Di sekolah aku ditemani mama. Ya, karena aku masih kecil. Kadang Bu Tin dan Pak Toh juga ikut menjaga saat mama tidak bisa mengantar. Sekolah itu milik kepolisian. Namanya "TK
BHAYANGKARI"

Aku suka waktu sekolah karena yang kulihat bukan hanya mereka yang tak terlihat, tetapi aku sungguhan berteman dengan manusia. Akhirnya bisa berteman yang usianya sama denganku.

"Apakah kamu senang, Hana?" tanya Bu Tin dan Pak Toh suatu ketika."

"Iya. Mereka mau bermain denganku," ucapku senang.

"Tapi?" Aku memandang mereka dengan sedih.

"Ada apa Hana?"

Aku menunjuk mobil putih dekat kantor polisi saat berjalan pulang. Kendaraan beroda empat yang tak kusukai sama sekali.

"Tidak apa-apa. Ada kami di sini," ujar Bu Tin layaknya seorang ibu yang menguatkan anaknya.

Hanya ucapan itu yang dapat membuat aku tak takut lagi. Aku selalu berada di tengah di antara Bu Tin dan Pak Toh saat berjalan. Mereka akan saling menggandeng tanganku.

Jika orang lain melihatku mereka akan menyangka jika aku berjalan sendiri. Akan tetapi jika mereka memiliki kemampuan yang sama dengan aku. Sribu persen aku yakin mereka melihatku dengan 'mereka' yang tak tampak.

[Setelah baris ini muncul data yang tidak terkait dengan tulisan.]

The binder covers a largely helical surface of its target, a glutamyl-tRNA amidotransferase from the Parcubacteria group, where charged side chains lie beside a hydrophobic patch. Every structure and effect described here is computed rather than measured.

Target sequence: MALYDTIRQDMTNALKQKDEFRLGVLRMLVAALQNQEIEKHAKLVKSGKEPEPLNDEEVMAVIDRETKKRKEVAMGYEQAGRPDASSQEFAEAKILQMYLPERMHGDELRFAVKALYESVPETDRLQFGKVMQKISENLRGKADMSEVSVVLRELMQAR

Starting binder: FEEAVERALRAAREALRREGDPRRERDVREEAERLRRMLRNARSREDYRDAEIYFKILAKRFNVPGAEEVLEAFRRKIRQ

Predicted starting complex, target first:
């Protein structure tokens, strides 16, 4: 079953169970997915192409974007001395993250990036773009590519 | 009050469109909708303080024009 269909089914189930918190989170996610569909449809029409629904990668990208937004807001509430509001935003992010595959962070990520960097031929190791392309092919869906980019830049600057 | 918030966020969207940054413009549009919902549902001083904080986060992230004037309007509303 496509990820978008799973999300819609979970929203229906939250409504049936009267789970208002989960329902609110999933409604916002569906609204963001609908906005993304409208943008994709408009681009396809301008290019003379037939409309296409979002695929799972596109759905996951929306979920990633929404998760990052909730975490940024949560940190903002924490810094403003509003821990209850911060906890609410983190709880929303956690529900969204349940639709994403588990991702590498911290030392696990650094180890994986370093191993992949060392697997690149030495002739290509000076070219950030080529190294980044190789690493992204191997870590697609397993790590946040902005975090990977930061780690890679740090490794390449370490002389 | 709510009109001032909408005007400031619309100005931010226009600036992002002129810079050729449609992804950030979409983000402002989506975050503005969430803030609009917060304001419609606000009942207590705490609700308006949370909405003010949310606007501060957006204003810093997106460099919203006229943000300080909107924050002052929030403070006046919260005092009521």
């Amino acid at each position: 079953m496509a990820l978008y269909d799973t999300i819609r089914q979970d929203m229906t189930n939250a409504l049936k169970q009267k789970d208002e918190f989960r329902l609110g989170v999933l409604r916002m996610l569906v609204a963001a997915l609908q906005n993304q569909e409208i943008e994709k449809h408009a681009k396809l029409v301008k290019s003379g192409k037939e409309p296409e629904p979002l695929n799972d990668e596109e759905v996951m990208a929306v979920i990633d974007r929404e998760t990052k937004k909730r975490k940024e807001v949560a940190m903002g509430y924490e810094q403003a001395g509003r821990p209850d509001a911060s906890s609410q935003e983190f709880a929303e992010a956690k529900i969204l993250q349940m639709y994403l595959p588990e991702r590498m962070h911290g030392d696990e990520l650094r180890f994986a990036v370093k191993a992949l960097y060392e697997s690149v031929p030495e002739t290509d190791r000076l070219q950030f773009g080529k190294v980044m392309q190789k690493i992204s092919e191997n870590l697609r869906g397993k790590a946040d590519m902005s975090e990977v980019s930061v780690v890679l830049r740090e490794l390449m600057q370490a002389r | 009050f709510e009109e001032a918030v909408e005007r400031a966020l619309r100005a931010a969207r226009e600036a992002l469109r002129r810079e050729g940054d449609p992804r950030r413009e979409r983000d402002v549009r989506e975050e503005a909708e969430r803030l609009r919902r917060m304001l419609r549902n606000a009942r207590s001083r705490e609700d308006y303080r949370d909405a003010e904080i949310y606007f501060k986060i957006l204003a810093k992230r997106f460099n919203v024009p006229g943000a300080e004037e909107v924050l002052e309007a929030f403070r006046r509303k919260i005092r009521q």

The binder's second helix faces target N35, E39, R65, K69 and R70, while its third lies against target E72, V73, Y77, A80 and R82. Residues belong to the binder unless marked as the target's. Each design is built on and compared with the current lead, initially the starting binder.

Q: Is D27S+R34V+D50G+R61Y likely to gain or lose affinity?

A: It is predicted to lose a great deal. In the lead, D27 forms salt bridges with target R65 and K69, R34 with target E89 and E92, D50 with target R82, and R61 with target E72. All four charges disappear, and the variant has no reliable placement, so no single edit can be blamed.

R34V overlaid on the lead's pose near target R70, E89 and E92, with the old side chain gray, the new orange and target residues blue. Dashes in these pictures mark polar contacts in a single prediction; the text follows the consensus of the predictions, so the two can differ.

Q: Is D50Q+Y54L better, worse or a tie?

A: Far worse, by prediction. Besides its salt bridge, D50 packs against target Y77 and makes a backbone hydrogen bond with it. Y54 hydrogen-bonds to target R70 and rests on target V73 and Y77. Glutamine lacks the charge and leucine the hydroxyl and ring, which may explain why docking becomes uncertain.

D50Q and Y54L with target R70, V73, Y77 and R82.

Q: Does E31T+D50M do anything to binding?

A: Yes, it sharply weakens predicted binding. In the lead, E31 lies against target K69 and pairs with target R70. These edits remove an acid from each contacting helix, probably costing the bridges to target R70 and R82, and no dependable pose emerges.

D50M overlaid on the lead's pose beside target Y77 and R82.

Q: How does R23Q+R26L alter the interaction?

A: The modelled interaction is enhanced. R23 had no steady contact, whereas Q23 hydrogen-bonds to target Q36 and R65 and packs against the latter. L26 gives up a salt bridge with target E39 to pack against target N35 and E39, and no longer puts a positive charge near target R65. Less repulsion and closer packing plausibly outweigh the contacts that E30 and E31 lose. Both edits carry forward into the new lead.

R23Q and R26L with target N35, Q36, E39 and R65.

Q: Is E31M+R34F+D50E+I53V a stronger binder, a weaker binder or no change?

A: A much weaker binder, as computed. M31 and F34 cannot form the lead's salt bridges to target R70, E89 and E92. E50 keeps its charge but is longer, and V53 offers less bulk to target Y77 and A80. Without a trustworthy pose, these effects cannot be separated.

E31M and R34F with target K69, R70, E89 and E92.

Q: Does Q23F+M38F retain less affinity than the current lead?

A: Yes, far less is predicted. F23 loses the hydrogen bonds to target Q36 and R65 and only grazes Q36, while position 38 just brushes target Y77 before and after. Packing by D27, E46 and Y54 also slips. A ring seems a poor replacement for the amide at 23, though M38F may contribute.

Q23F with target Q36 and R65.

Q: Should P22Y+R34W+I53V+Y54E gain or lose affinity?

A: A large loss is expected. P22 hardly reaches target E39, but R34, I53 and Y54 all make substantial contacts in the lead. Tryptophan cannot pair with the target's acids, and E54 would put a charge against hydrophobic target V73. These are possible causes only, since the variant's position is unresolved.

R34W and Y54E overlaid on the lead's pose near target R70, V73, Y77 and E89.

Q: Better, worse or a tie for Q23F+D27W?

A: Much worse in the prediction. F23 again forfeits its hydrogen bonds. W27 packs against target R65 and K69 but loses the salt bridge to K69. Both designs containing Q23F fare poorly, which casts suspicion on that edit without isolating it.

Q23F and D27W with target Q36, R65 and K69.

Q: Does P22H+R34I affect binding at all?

Sampai detik ini aku tidak bertemu dengan orang yang sama denganku. Maksudku memiliki kemampuan ini.

Aku tidak pernah mengatakan kepada teman - temanku jika memiliki kemampuan ini. Aku sangat yakin mereka tak akan pernah percaya kepadaku dan dianggap gila, mengada-ngada, berbohong. Aku selalu menyimpan semuanya sendiri.

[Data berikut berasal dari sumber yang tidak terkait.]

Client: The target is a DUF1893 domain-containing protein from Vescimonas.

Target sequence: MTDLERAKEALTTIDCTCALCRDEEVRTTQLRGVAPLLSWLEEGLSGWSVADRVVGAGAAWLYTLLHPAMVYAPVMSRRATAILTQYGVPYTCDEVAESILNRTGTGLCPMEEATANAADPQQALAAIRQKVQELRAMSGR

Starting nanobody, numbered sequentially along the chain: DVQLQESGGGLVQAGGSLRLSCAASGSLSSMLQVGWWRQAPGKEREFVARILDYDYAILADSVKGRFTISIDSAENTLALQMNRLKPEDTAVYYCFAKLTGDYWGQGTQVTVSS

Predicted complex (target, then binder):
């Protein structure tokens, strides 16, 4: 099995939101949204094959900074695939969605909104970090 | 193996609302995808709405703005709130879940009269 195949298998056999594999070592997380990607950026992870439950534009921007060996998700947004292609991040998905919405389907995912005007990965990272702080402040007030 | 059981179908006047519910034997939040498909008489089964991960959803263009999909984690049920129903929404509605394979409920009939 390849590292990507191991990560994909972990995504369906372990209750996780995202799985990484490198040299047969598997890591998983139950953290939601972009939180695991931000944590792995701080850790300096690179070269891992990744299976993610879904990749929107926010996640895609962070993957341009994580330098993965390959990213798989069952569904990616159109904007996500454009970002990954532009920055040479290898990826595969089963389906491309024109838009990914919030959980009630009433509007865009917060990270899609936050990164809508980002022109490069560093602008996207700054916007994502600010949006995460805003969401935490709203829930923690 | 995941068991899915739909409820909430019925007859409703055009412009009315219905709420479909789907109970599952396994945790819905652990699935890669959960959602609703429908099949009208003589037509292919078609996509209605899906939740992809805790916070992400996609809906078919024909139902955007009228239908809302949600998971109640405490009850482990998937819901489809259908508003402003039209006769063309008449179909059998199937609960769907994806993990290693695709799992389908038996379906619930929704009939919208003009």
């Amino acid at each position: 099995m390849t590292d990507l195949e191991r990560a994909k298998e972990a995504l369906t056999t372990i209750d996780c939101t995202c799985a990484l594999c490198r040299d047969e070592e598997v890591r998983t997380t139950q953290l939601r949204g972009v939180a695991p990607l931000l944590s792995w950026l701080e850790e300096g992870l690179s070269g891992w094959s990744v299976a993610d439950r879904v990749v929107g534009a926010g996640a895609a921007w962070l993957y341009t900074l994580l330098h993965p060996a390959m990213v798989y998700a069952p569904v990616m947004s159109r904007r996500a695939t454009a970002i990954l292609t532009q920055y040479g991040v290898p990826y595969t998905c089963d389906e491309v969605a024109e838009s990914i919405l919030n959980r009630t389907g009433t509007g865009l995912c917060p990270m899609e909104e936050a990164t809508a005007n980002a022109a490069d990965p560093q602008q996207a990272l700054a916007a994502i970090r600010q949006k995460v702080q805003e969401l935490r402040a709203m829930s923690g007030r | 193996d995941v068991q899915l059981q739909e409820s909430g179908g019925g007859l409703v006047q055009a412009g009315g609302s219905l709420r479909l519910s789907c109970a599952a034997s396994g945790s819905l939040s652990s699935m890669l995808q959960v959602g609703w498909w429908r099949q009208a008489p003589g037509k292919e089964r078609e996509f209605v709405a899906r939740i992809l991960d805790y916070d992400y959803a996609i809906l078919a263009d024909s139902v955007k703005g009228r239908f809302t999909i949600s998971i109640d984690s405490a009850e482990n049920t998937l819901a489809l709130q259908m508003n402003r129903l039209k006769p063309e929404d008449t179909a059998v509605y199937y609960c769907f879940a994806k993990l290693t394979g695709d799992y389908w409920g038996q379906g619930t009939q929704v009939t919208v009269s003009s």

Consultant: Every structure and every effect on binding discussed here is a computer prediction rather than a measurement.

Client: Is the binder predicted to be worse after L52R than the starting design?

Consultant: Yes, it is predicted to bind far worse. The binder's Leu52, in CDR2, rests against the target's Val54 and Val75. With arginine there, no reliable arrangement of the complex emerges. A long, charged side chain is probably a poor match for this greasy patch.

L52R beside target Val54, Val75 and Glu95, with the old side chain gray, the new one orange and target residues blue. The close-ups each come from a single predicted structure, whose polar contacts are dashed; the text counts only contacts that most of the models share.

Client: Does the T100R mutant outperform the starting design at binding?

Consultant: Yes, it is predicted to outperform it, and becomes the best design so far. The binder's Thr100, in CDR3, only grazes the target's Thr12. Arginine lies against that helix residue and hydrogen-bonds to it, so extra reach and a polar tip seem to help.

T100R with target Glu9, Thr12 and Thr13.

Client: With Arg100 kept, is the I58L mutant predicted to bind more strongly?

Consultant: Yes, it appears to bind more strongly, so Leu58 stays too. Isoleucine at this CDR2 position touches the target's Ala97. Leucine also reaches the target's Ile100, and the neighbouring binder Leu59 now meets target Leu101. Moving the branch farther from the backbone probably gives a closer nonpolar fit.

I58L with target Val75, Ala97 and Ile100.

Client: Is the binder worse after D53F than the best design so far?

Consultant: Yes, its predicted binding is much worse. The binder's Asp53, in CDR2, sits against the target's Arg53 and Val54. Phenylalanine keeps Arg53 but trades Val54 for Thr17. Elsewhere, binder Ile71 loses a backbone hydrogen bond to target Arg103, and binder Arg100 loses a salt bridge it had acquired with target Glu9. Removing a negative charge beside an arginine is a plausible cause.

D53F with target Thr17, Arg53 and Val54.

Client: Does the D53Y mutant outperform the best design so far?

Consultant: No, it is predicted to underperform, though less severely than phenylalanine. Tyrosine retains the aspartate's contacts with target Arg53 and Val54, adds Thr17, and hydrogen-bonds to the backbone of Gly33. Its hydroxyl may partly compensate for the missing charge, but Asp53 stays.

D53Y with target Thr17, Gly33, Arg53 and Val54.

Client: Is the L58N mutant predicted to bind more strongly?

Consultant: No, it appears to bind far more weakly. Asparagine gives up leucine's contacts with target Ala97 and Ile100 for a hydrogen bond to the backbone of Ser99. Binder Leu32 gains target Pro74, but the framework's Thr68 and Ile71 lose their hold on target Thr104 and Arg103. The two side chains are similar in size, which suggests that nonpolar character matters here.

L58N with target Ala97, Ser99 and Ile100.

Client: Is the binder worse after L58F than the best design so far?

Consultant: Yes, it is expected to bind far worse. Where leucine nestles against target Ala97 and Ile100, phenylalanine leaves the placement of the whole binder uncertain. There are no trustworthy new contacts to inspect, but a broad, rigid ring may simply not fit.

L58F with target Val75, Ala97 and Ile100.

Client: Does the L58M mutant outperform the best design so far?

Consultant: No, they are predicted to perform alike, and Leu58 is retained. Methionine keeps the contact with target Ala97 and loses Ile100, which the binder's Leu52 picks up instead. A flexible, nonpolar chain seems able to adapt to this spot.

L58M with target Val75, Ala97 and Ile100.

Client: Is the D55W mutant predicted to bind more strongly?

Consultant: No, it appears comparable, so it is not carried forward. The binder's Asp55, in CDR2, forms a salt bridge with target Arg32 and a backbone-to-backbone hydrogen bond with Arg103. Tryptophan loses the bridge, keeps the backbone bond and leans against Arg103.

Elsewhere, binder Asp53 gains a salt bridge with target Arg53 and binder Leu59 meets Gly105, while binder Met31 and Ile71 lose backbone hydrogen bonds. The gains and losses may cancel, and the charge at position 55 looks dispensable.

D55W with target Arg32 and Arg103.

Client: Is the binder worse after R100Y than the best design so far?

Ada banyak hal yang ingin kubagikan kepada kalian. Aku mohon jangan menganggapku berbohong. Aku membagikan ceritaku bukan untuk dianggap terkenal. Aku hanya ingin kalian tahu betapa tersiksanya saat tak ada yang pernah percaya. Aku hanya bisa mengutarakan dalam bentuk cerita saja.

****

Ayunan warisan ini. Ya, aku sebut seperti itu karena ayunan ini turun temurun. Kakek
membelinya di Jember, sayangnya dulu tidak ada ponsel yang bisa mengambil gambar.

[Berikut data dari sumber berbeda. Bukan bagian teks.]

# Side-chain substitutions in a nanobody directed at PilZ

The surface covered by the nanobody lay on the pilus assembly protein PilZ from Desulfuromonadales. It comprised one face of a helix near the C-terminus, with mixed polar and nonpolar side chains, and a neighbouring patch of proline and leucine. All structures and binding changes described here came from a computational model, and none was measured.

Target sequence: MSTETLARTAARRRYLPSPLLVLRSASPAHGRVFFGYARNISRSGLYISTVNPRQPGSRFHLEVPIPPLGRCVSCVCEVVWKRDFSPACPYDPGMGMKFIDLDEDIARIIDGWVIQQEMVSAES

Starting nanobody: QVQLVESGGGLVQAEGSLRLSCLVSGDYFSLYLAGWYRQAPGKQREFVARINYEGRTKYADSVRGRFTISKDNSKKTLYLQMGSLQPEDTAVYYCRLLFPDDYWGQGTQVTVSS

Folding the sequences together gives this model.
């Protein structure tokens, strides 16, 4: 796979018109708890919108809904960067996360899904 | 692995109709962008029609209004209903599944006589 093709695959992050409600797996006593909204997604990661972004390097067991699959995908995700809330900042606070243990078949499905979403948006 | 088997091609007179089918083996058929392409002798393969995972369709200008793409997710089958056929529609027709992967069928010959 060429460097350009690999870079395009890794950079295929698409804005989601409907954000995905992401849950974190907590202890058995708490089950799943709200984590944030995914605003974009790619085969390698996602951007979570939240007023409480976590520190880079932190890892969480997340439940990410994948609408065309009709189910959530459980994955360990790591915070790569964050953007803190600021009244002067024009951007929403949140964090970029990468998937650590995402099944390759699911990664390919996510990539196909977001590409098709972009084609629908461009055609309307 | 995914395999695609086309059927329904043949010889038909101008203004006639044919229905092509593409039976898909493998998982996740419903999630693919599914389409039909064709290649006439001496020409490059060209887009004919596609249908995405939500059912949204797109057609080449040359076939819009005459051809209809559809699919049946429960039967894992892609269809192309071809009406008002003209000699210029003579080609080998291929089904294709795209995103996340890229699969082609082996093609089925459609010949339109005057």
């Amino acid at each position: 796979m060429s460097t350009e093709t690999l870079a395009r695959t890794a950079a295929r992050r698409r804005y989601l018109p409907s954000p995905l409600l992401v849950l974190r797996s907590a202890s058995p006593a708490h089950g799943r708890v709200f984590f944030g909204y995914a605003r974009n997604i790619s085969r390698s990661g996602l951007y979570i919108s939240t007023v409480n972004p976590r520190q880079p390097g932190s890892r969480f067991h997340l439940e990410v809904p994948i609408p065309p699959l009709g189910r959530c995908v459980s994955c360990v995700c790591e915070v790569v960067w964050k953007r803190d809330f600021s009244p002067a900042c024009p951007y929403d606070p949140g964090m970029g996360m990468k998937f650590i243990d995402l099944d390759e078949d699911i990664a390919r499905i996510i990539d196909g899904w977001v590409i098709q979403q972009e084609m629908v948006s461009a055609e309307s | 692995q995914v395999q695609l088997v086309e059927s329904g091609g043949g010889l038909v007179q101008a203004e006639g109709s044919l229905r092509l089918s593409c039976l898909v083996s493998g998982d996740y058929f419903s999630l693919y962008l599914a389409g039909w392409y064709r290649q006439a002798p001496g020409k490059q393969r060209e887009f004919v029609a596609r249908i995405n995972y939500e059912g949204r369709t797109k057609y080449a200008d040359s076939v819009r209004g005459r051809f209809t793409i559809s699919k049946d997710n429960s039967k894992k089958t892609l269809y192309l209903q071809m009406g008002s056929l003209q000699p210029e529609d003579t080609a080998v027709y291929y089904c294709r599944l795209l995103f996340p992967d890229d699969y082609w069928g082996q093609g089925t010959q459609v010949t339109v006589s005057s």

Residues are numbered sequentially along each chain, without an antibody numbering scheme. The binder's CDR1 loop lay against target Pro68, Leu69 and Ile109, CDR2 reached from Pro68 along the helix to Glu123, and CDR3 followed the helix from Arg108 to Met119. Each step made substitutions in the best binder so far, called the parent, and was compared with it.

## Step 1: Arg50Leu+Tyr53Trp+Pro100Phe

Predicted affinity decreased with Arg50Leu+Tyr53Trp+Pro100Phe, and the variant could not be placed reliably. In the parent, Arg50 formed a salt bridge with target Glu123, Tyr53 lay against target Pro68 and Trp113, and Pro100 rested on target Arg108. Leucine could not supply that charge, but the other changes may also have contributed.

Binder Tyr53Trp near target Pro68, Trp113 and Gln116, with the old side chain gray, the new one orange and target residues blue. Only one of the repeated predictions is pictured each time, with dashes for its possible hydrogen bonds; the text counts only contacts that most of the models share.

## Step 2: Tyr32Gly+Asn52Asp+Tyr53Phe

Sampai sekarang masih ingat bentuk dan detail ayunan itu. Ayunan ini memiliki dua tempat duduk yang saling berhadapan. Di setiap sisi tempat duduknya ada ukiran bunga dan burung kecil. Di tiang-tiangnya ada ukiran pita. Ayunan ini terbuat dari besi dan putih warnanya.

"Hana, main ayunan yuk sama kakak," ajak kakak perempuanku di hari libur sekolah.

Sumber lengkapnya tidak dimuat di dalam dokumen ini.